** Task instructions **
Check each line of the entries below for the word "tyrosine", then report how many have it, with no other words.

++++ Data supplied ++++

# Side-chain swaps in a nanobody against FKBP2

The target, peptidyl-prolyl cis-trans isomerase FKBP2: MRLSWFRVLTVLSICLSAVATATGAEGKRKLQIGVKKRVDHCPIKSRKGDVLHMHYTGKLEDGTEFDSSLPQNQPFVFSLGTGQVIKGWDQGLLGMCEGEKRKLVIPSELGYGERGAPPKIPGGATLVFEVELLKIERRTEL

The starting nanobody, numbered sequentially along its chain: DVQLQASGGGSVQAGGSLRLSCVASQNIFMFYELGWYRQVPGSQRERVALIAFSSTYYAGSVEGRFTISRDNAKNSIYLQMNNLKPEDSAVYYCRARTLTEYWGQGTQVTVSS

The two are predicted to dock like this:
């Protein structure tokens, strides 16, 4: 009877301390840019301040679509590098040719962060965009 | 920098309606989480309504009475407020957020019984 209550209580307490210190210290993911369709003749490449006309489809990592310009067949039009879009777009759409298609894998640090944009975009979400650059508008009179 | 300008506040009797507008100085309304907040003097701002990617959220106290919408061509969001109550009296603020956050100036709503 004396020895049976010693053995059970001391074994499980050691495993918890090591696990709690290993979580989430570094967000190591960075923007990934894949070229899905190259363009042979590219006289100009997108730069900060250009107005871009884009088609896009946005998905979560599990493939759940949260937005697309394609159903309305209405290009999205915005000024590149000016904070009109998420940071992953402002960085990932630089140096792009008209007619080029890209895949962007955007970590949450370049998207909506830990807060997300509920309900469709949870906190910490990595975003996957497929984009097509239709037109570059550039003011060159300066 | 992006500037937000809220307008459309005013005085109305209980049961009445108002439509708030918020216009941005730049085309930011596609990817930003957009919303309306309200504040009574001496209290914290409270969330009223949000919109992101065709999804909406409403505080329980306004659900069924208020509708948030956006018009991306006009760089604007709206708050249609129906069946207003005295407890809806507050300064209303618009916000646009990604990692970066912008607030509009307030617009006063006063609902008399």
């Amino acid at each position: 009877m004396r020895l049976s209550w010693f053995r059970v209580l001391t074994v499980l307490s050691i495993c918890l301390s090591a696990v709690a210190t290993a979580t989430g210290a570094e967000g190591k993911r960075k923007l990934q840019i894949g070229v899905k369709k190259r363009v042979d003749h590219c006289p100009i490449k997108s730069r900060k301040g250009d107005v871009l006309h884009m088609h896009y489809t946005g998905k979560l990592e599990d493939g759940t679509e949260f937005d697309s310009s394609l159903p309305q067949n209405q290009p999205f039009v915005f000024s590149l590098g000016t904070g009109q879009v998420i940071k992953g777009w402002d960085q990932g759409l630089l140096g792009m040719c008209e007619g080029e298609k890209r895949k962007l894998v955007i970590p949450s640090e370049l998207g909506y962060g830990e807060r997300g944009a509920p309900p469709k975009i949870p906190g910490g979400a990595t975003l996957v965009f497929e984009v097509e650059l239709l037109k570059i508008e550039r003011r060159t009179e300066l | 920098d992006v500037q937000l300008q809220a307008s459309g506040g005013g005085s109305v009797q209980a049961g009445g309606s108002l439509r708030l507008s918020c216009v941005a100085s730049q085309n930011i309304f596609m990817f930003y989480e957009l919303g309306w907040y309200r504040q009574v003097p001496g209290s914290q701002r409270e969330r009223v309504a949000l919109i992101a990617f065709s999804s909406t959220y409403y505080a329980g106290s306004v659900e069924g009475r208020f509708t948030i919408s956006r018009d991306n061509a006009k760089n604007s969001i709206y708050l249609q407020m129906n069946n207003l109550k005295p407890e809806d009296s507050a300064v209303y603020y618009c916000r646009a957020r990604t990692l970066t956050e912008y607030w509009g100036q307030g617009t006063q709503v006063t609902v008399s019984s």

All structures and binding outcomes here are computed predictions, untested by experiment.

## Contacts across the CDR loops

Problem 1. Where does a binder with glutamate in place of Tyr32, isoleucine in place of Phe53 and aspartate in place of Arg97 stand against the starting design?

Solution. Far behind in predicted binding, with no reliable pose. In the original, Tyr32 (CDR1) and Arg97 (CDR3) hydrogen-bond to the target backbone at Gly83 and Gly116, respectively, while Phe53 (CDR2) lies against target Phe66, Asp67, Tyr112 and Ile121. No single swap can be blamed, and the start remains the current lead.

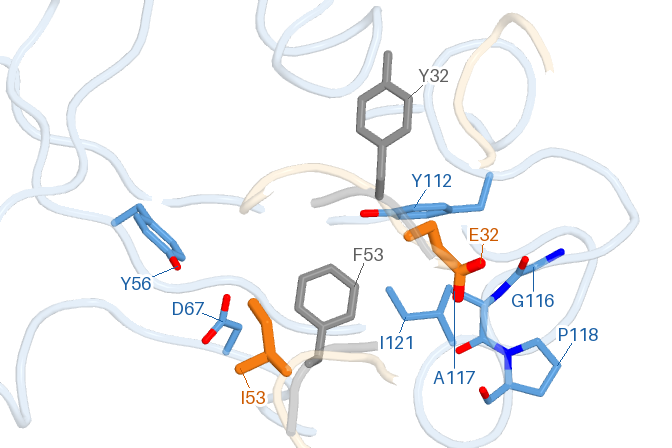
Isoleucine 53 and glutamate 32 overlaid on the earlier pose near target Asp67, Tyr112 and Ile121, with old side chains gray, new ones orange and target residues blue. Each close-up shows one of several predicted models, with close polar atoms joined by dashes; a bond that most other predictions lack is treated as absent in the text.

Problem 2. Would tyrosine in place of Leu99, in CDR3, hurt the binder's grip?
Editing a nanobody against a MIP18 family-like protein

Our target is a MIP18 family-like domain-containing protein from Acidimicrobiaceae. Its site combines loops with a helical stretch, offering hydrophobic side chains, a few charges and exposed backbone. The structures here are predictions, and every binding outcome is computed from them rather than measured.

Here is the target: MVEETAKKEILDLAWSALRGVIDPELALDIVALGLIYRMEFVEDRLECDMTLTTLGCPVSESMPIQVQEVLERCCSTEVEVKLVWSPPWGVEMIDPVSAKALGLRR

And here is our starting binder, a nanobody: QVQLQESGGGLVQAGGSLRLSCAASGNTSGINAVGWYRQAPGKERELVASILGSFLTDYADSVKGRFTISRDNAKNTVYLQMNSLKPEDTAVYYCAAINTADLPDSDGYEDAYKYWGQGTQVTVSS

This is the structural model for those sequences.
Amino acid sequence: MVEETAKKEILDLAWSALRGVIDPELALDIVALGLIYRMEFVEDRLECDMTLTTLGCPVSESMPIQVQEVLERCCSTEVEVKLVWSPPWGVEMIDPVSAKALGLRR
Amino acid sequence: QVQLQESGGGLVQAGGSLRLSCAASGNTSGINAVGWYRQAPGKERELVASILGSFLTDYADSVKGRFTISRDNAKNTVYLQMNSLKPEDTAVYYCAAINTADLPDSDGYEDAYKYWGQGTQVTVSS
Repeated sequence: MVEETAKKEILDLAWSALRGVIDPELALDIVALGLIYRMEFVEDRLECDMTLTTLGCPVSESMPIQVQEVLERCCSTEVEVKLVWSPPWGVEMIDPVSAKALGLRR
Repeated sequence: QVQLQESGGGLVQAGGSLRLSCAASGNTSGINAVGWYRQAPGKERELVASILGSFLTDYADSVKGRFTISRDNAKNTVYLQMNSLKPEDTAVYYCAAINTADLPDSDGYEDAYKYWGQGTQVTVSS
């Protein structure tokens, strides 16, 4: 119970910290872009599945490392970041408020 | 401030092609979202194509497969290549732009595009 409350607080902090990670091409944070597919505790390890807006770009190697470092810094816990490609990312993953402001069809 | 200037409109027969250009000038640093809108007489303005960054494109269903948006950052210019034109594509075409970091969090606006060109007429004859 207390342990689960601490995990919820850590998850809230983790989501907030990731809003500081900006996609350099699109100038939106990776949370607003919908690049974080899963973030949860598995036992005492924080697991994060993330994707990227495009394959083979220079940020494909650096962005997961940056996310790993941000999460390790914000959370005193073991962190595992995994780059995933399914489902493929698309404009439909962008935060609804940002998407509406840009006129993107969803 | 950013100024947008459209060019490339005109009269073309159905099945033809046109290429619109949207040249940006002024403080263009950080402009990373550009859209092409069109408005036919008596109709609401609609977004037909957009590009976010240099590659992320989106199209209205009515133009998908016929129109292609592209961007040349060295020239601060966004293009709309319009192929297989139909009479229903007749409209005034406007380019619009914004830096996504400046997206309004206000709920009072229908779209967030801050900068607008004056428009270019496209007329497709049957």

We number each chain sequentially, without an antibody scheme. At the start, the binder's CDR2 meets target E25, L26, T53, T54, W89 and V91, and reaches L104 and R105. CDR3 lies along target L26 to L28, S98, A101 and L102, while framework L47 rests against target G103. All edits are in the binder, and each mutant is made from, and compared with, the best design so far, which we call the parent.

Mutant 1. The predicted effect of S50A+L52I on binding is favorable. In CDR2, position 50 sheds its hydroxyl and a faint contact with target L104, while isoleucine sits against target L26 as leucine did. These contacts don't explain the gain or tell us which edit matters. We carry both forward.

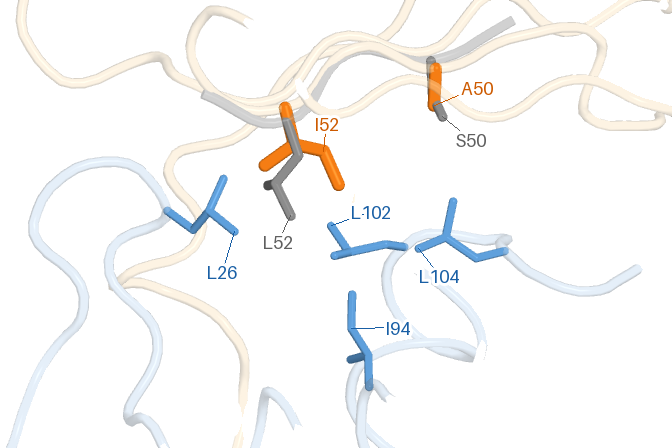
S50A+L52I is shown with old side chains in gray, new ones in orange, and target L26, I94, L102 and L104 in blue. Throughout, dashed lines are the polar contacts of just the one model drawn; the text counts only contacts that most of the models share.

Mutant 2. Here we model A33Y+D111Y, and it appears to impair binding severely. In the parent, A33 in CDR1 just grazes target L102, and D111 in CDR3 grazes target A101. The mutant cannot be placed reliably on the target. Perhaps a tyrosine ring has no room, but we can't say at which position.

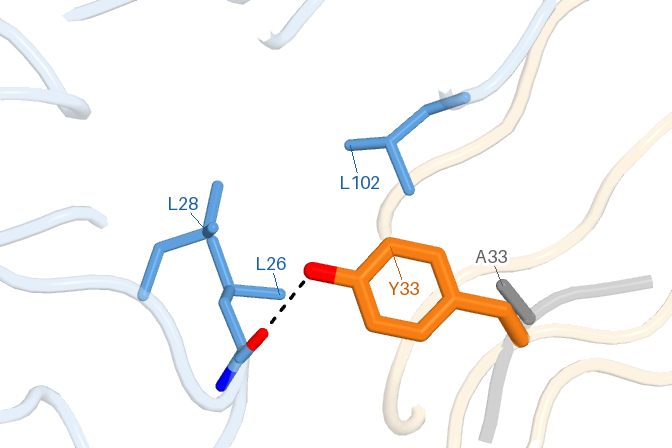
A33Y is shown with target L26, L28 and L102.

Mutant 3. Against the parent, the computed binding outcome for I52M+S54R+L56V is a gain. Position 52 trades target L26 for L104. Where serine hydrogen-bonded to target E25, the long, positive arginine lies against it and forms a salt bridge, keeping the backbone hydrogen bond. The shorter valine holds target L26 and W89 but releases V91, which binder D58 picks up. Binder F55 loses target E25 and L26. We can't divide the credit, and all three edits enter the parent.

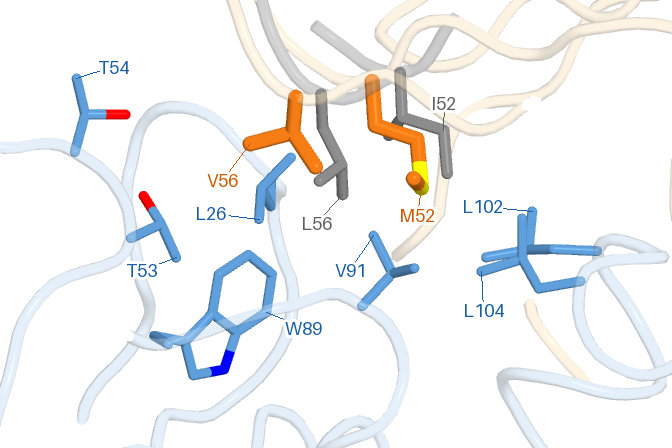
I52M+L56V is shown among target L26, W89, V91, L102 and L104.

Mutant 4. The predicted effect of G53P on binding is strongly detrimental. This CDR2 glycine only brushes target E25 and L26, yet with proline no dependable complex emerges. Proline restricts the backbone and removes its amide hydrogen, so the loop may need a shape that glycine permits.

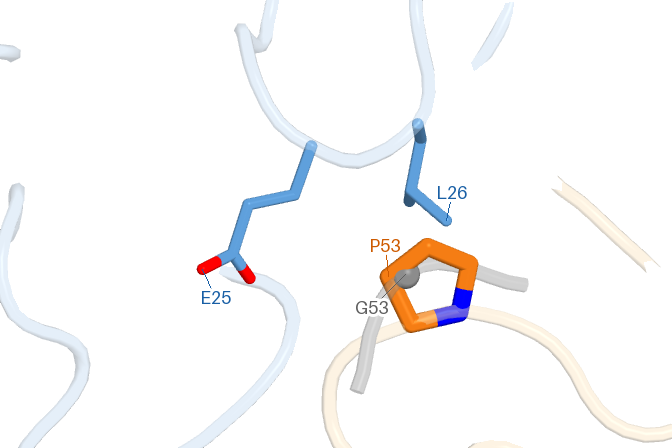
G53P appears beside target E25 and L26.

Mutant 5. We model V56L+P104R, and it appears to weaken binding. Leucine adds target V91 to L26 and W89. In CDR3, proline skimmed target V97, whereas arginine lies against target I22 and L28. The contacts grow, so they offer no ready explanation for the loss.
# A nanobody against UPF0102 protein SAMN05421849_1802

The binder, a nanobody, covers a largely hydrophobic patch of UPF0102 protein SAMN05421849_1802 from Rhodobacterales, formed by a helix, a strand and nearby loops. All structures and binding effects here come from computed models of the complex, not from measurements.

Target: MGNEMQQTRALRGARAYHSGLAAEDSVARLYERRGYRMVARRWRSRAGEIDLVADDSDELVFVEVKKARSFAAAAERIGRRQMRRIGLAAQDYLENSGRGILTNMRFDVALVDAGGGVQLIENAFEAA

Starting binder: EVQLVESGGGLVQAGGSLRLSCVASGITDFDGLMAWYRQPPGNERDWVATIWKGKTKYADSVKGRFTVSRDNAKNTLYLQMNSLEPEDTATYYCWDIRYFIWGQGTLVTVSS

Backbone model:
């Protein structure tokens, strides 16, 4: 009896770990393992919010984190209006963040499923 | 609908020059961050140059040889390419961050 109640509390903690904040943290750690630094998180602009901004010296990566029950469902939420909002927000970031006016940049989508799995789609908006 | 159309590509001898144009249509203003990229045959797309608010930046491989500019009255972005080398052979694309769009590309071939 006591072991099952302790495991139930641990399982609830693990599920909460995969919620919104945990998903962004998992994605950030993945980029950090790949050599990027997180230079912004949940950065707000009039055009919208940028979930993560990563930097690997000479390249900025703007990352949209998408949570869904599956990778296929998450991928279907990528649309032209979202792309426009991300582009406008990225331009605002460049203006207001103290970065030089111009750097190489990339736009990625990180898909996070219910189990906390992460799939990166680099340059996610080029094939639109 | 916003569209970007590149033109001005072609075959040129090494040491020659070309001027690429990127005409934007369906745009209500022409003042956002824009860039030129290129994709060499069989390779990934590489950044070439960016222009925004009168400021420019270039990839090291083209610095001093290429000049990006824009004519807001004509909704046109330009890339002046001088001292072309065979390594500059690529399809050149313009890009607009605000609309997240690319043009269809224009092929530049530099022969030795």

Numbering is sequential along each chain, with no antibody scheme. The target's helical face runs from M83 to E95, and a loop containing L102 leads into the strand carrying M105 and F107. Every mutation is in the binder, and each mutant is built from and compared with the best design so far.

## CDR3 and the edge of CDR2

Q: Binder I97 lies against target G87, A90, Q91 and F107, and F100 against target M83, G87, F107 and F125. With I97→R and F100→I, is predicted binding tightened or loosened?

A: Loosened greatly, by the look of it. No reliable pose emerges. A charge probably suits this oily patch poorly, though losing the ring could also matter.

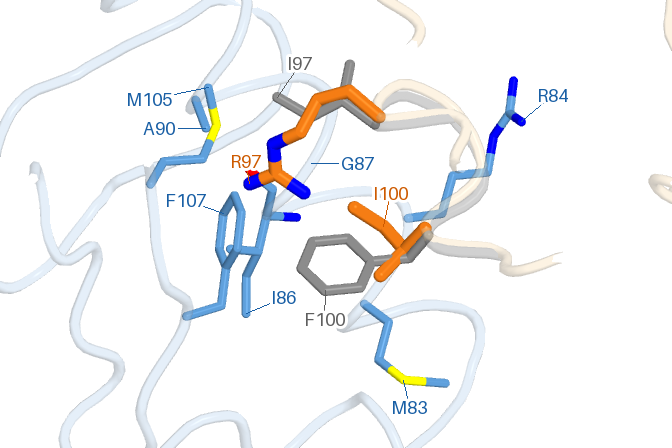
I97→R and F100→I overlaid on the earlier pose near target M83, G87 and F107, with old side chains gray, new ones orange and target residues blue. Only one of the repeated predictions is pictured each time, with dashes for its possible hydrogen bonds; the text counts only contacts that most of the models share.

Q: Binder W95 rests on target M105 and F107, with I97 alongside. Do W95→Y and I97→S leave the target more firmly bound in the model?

++++

** Written reply **
2